On lattices and sphere packing in Euclidean space

Hilbert's eighteenth problem is one of the 23 problems set out in a celebrated list compiled in 1900 by mathematician David Hilbert. It asks three separate questions on the space group in $n$-dimensional Euclidean space, anisohedral tiling in three-dimensional Euclidean space, and the densest sphere packing in Kepler conjecture. Respectively, these questions were answered affirmatively by Ludwig Bieberbach, Karl Reinhardt, and Thomas Callister Hales.

== First question: symmetry groups in n dimensions==

The first question in Hilbert's problem asks whether there are only finitely many essentially different space groups in $n$-dimensional Euclidean space. Here, a space group or crystallographic group is the symmetry group of a repeating pattern in space, usually in three dimensions, with its symmetry operation as the rigid transformations of the pattern that leave it unchanged.

This question was answered affirmatively by Ludwig Bieberbach. Named as Bieberbach group, Bieberbach proved that the subgroup of translations of any such group contains $n$ linearly independent translations, and is a free abelian subgroup of finite index, and is also the unique maximal normal abelian subgroup. Bieberbach also showed that, in any dimension $n$, there are only a finite number of possibilities for the isomorphism class of the underlying group of a space group, and the action of the group on Euclidean space is moreover unique up to conjugation by affine transformations.

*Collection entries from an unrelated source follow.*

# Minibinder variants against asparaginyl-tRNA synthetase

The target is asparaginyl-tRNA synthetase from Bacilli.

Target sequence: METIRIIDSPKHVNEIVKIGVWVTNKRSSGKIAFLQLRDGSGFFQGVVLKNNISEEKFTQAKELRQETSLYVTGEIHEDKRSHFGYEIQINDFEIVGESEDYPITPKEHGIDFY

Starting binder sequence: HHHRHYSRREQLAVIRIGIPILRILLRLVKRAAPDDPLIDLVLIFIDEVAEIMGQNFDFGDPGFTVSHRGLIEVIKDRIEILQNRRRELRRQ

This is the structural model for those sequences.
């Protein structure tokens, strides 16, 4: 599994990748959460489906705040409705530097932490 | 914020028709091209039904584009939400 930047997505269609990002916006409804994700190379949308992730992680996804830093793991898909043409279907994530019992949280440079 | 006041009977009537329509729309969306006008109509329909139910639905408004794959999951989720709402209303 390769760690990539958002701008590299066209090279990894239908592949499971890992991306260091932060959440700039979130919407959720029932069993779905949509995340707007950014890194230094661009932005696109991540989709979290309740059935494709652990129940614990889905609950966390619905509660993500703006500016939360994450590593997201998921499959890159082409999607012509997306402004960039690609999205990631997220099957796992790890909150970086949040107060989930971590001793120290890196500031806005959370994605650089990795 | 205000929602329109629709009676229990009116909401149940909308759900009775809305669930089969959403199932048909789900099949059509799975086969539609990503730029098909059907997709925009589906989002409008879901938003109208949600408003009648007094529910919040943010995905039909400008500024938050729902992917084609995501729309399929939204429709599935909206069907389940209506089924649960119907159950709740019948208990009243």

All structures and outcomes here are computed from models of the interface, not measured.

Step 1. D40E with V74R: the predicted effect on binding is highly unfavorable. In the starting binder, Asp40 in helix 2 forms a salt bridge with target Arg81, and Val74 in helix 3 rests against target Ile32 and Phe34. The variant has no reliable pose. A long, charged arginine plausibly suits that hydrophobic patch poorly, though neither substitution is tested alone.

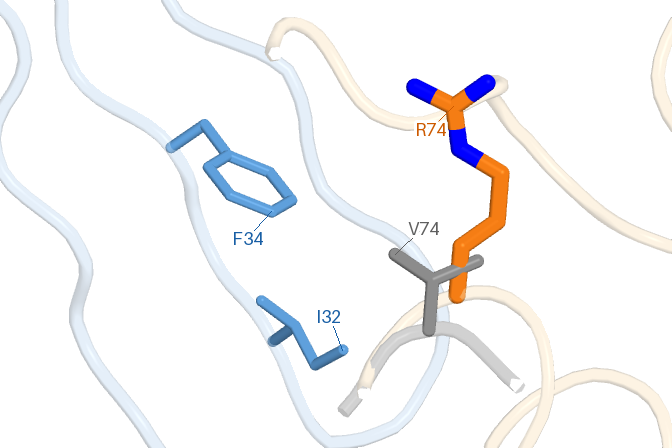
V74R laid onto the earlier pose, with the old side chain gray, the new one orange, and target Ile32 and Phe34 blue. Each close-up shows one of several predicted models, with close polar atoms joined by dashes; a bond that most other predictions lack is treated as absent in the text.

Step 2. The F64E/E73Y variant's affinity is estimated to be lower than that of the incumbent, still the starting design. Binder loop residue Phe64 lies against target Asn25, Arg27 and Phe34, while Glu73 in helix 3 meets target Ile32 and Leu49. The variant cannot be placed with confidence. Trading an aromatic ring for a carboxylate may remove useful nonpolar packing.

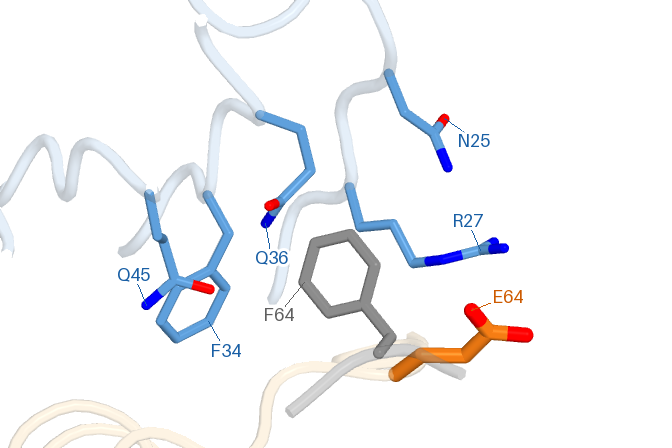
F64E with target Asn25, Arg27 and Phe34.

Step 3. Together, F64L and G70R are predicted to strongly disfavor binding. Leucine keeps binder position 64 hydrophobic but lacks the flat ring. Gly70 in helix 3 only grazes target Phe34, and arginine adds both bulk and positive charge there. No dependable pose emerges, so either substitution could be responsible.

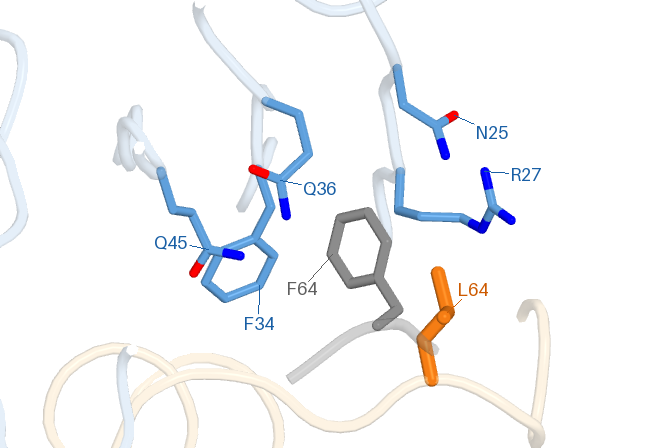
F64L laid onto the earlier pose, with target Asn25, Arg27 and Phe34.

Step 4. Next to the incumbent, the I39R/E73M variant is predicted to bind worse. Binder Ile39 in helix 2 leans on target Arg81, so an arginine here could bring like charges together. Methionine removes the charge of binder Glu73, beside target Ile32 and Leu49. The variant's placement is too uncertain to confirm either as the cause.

== Second question: anisohedral tiling in three dimensions ==

Two views of the three-dimensional polyhedron (one lying flat, the other on the side) as interpreted from Reinhardt's 1928 booklet
Two-dimensional plane by Heesch's anisohedral partial tile

The second question in Hilbert's problem asks whether there exists a polyhedron in three-dimensional Euclidean space that tiles but not the fundamental region of any space group. In other words, the second problem asked which tiles, but does not admit an isohedral (tile-transitive) tiling. Such tiles are not equivalent under any symmetry of the tiling, which are now known as anisohedral. Posing the problem in three dimensions, Hilbert probably assumed that no such tile exists in two dimensions; this assumption later proved to be incorrect.

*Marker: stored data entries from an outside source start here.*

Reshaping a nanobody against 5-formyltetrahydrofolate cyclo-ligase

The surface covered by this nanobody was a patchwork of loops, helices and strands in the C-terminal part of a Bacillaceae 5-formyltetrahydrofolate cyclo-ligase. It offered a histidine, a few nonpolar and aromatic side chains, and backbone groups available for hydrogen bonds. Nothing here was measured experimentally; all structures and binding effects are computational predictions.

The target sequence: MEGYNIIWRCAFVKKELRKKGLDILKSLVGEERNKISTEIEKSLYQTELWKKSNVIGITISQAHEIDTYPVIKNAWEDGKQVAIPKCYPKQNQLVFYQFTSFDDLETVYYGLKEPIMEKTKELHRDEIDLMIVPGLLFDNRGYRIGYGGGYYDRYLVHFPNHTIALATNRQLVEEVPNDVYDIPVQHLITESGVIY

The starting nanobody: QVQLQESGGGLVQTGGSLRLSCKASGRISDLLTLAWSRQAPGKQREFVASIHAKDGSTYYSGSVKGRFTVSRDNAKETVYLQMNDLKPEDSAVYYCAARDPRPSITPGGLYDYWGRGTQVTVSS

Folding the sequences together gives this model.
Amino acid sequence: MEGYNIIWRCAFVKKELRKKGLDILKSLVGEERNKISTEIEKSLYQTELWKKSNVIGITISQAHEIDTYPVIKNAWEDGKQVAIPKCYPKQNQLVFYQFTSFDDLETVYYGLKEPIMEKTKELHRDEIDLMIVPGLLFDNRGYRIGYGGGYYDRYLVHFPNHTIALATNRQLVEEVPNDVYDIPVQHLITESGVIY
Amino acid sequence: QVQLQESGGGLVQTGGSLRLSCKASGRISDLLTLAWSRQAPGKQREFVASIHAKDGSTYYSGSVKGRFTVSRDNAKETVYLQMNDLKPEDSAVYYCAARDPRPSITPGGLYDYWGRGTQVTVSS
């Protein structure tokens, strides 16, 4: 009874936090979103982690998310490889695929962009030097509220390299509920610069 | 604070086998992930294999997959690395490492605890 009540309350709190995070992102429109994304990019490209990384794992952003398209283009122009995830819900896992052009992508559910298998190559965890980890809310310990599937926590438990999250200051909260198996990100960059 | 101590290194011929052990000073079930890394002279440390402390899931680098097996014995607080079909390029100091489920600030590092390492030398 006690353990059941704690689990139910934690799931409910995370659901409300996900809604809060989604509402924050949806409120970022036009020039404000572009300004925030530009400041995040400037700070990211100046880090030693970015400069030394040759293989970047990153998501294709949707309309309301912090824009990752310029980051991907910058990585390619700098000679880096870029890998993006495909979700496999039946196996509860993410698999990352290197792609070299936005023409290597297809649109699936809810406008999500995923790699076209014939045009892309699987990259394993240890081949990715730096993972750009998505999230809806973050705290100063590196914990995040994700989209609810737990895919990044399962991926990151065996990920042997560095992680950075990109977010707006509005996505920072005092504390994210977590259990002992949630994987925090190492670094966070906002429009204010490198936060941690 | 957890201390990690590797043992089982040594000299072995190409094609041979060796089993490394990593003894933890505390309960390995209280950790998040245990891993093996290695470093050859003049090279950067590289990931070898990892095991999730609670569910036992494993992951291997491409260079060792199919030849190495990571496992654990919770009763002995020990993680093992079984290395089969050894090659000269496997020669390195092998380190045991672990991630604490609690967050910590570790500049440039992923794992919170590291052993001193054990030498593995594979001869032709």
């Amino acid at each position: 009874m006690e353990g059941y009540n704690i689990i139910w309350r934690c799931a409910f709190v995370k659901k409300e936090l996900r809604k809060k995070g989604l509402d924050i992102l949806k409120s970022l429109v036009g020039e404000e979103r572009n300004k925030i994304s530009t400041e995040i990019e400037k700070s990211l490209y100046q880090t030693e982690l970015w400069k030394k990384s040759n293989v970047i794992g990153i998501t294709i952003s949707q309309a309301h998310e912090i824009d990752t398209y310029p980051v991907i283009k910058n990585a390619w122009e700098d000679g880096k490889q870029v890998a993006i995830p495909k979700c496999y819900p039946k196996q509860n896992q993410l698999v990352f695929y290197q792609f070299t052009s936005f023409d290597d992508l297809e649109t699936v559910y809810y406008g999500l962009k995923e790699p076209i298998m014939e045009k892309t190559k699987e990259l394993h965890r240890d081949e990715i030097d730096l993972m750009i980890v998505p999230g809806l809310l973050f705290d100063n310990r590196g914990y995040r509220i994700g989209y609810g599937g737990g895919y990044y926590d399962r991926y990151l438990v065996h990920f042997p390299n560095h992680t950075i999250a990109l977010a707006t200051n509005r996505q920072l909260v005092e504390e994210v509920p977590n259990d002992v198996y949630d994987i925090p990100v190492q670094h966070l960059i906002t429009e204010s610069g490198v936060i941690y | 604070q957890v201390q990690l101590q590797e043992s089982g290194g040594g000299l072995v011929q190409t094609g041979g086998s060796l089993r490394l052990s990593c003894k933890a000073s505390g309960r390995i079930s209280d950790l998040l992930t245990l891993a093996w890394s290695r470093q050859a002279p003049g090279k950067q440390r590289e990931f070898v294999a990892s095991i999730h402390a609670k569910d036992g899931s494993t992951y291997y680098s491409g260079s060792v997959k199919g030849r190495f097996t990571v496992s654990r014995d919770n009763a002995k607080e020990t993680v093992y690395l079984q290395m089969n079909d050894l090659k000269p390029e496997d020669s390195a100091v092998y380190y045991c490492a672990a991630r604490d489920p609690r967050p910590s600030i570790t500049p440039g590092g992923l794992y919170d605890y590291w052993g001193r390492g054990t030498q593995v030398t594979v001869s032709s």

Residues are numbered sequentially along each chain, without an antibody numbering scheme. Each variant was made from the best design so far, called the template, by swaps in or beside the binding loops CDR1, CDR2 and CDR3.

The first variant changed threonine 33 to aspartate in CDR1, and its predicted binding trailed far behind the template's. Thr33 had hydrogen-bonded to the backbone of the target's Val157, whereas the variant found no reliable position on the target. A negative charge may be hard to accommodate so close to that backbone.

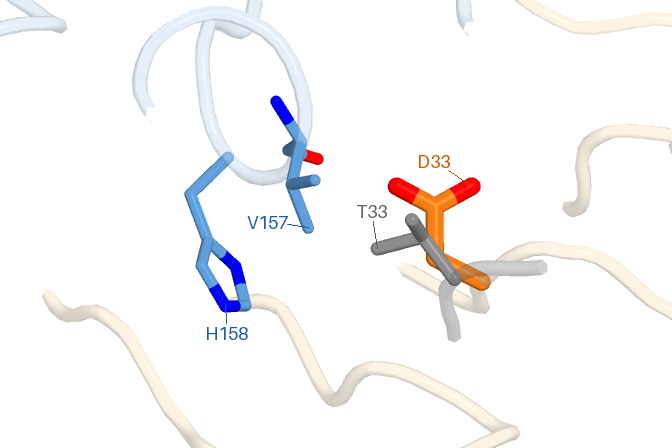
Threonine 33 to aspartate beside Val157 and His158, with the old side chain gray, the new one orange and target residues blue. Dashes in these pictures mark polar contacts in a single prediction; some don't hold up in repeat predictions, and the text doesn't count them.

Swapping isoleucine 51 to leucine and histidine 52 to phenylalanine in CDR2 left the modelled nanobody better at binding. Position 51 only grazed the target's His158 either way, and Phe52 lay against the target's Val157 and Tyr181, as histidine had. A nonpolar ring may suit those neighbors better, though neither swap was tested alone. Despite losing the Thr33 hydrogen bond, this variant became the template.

Such a three dimensions polyhedron was found by Karl Reinhardt in his 1928 booklet titled Zur Zerlegung der euklidischen Räume in kongruente Polytope. The first example in two dimensions was found by Heinrich Heesch in 1935.

The einstein problem, where "einstein" means "one stone" in German's word play, is the natural extension of Hilbert's eighteenth problem's second question. The problem asks for a shape that can tile space but not with an infinite cyclic group of symmetries. Equivalently, it asks the existence of a single prototile that forms an aperiodic set, a shape that can tessellate space but only in a non-periodic way. It was solved in 2024 by David Smith and his colleagues.

== Third question: densest sphere packing ==

The third question in Hilbert's problem asks for the densest sphere packing or packing of other specified shapes. Although it expressly includes shapes other than spheres, it is generally taken as equivalent to the Kepler conjecture. The conjecture was named after 17th-century German mathematician Johannes Kepler in his booklet titled Strena, seu, de Nieu Sexangula. It states that the packing of equal volume spheres has a density greater than the packing of the face-centered cubic arrangement. Such a density is
$$\frac{\pi}{3\sqrt{2}} = 0.74048.$$

In 1998, American mathematician Thomas Callister Hales gave a computer-aided proof of the Kepler conjecture. It shows that the most space-efficient way to pack spheres is in a pyramid shape.